魏晋风度的诗性是既空灵又沉重的,谓它空灵是魏晋士人的潇洒通脱,所谓沉重则是指士人任诞简傲行为的背后是对人生的理性思索,文人的放达行为与这种险恶的政治环境有密切的关系。从魏到晋的政治更替实质是假禅让之名而行篡逆之实,统治者为了掩饰自己的篡逆的本质,往往打出儒家的仁义道德来作幌子,大力宣扬所谓的忠孝观念,但其实质却是不忠不孝的。这正如鲁迅先生所指出的,“魏晋时代,崇奉礼教的看来似乎很不错,而实在是毁坏礼教,不信礼教的。”于是就出现了魏晋名士们以偏激的、与儒家背道而驰的行为来达到反对名教,嘲讽礼法的目的。阮籍大醉六十日和率意独驾、不由径路看似通脱的行为其实是人生无路可走下精神极度苦闷的渲泄。陶渊明的田园诗尽管静穆安闲,但从他三仕三隐的反复中仍可窥见他归隐也有不能忘怀现实的一面,他以隐居田园的诗性方式来表达对宦途的既厌倦又有所留恋遗憾的心态,构成了魏晋风度深刻沉重的一面。
“形神相融”催生的审美风尚
魏晋时期是中国古代审美观念发展和提升的重要阶段。魏晋审美风尚集中表现在人物品评的风气上。人物品评由来已久,汉末魏晋以前统治阶级为了发掘人才,已经注意对人物的品德和才能的考察。在汉末年间的“察举”制度下,士族中已经流行乡党评议的风气,其时对人物品评以符合儒家道德的“贤良方正”作为首要标准。汉末天下大乱,曹操在群雄逐鹿中认识到人才的价值和作用,提出“唯才是举”的用人原则,一改东汉时期的重德轻才为重才轻德。而曹丕九品中正制的推行,人物品藻的风气愈加兴盛。

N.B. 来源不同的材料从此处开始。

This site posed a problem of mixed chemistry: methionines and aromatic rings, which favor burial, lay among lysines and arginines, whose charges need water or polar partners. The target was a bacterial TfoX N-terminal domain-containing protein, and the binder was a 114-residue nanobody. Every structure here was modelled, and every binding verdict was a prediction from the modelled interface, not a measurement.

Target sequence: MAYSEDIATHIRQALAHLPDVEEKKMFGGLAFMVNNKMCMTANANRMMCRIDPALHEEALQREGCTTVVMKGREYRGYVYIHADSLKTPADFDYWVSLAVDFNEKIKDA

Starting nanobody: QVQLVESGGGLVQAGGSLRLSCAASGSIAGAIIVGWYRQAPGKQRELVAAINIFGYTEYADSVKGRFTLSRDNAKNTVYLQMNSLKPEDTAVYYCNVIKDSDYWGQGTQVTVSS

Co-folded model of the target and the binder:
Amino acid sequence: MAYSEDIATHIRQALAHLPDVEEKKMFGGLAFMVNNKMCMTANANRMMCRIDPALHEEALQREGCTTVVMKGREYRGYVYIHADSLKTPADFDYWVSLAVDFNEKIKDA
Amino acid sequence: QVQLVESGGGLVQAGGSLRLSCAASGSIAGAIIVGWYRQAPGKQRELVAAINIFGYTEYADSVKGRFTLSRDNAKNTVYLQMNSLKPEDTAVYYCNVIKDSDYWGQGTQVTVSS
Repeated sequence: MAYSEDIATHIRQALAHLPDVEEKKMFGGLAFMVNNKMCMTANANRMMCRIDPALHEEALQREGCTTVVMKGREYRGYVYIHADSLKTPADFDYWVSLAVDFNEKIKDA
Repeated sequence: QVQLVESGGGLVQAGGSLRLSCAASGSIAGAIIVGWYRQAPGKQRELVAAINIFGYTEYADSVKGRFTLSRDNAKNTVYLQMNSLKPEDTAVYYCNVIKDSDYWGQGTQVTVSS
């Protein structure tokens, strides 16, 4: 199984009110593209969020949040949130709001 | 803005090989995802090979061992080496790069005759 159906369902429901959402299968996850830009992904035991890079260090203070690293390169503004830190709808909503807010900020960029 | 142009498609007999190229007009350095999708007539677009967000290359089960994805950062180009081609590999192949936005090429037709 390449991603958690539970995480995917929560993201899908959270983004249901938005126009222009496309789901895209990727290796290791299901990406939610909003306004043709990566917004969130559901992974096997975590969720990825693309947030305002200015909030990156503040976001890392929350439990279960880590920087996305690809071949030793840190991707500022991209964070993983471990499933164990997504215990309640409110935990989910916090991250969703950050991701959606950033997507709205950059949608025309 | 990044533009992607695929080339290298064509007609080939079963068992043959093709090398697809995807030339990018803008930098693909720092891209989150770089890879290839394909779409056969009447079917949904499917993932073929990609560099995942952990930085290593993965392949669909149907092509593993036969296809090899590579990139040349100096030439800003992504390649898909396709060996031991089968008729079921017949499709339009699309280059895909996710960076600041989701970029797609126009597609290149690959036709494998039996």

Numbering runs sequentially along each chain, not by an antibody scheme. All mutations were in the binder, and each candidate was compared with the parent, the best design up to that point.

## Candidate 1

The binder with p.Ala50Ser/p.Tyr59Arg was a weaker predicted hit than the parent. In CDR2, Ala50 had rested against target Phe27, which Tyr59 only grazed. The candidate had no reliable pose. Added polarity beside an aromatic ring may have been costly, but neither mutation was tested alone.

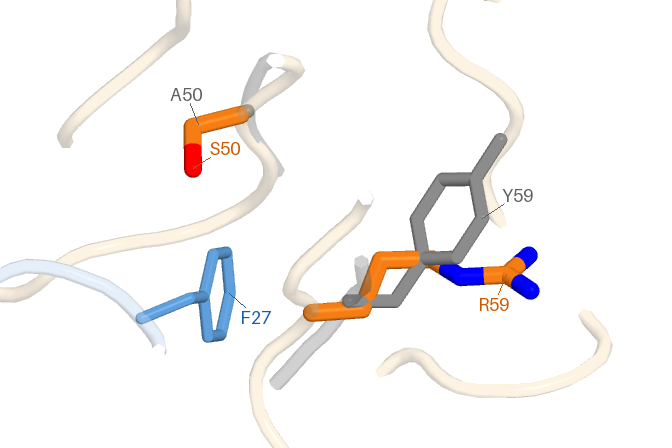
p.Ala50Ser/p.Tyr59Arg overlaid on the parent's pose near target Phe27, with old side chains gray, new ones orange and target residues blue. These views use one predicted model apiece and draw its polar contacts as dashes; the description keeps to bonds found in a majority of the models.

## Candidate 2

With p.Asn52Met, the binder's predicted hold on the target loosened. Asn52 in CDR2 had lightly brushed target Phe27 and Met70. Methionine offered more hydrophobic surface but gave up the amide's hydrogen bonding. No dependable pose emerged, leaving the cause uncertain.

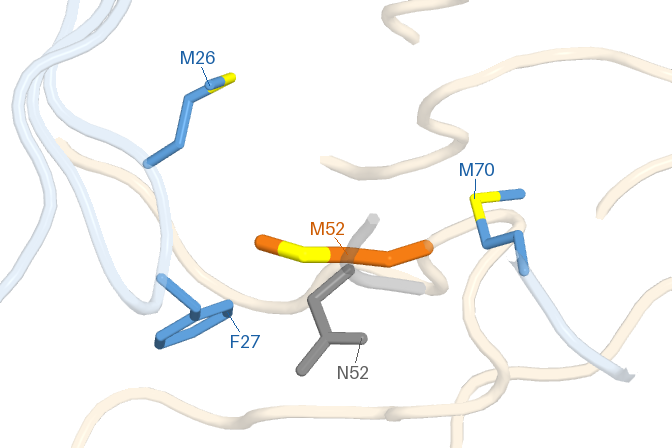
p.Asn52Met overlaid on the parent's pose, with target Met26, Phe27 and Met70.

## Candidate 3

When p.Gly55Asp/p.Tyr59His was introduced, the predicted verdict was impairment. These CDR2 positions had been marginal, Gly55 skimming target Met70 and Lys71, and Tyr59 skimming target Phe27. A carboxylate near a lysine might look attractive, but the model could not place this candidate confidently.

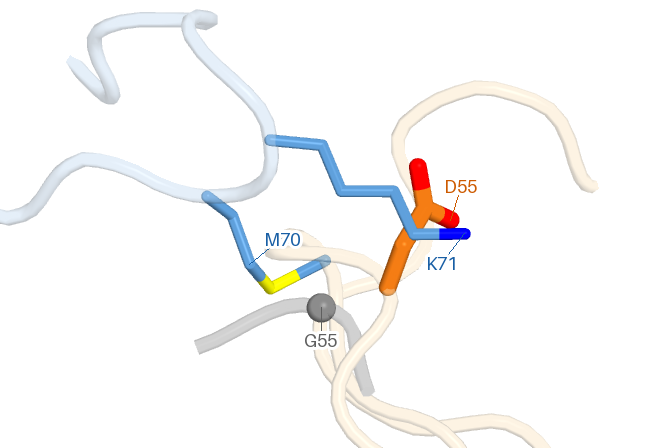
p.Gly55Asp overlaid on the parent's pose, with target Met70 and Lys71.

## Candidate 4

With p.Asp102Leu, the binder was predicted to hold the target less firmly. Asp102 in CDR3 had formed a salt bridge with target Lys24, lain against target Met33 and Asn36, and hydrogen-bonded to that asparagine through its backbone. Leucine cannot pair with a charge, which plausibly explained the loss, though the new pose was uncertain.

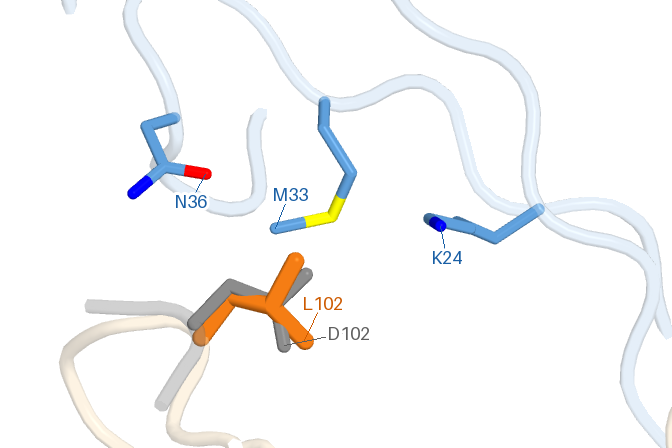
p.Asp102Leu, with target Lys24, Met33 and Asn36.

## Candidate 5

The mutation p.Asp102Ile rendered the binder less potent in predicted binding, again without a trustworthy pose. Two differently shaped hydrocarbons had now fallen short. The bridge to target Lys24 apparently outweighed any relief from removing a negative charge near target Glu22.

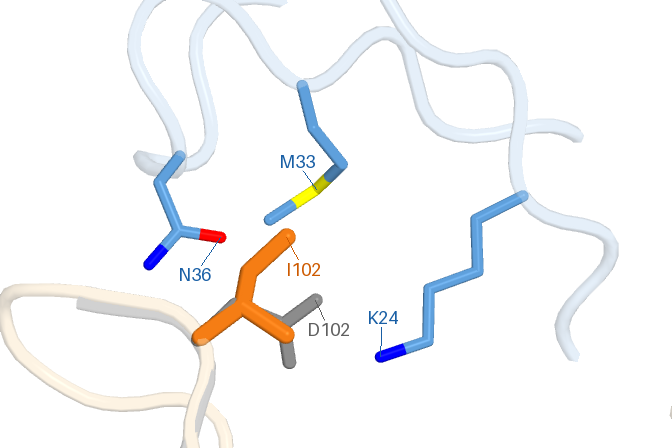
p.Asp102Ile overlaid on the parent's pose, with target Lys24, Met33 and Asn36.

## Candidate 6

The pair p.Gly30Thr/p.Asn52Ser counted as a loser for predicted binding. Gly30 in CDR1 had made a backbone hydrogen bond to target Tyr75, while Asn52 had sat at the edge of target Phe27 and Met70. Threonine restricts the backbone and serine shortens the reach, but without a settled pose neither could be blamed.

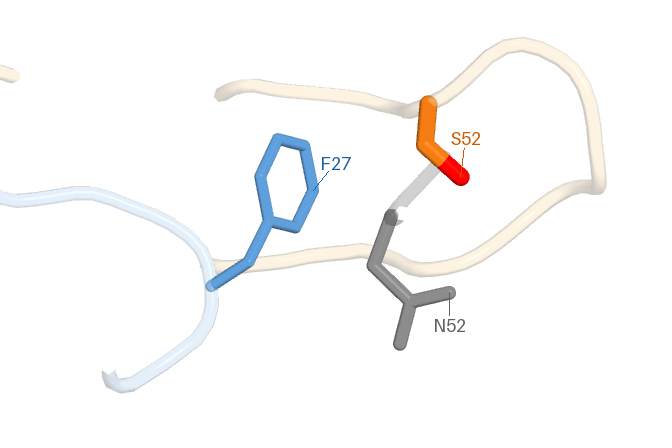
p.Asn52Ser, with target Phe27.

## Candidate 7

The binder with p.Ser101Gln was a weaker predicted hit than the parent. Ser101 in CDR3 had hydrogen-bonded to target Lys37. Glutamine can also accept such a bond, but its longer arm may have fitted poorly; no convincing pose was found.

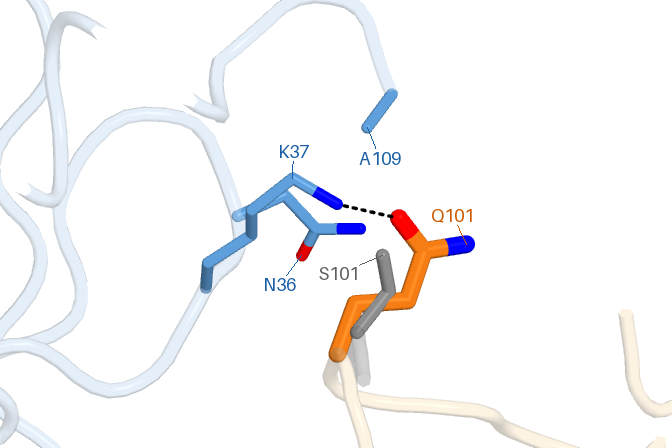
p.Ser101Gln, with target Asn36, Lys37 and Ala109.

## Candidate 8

对个体智慧才能的重视,使人们开始关注与才能相联系的个体气质、个性、情感
、神韵等,而这些往往是与人外在的形体仪容相联系的。刘邵在《人物志》中就具体而详尽地分析了这二者的关系,提出了“著乎形容,见乎声色,发乎情味,各如其象”的说法。因此魏晋社会的人物品评在才德以外又增加了审美的性质,不但评论人的才能,还评论人的仪态风姿。嵇康身高七尺八寸,风姿特秀,时人形容为“嵇叔夜之为人也,岩岩若孤松之独立;其醉也,巍峨若玉山之将崩”。玄学更把对自然山水的崇尚亲近视作人的超脱人格的象征,常用自然山水形象来比拟人的才情风貌。《世说新语·容止》中载:“有人叹王恭形茂者,云‘濯濯如春月柳’”。云、树、玉、风等清新秀丽的山水景物的引入,形成了人物品评上的清峻通脱的标准。受魏晋玄学的影响,人物品藻中渗入了深遂的玄理,绝妙的姿容神韵被视为是人物的最高境界,比如“时人目王右军飘如游云,矫若惊龙”(《容止》)。人物品评并不只是简单停留在人的容貌,而是深入到人物的内在气质、情感中去。魏晋风度更主要指的是人的内在气度,是人的性情、才质的自然流露。魏晋士人通过品评人物,表达了对人自身的审视与赞美,崇尚那种自然率真之美、超逸脱俗之美、澄澈明净之美、器识明慧之美。魏晋时期是中国审美思维发展的重要时期,其时音乐、绘画、棋艺、方药等都获得了长足的发展,从多方面反映了魏晋时期的审美风尚。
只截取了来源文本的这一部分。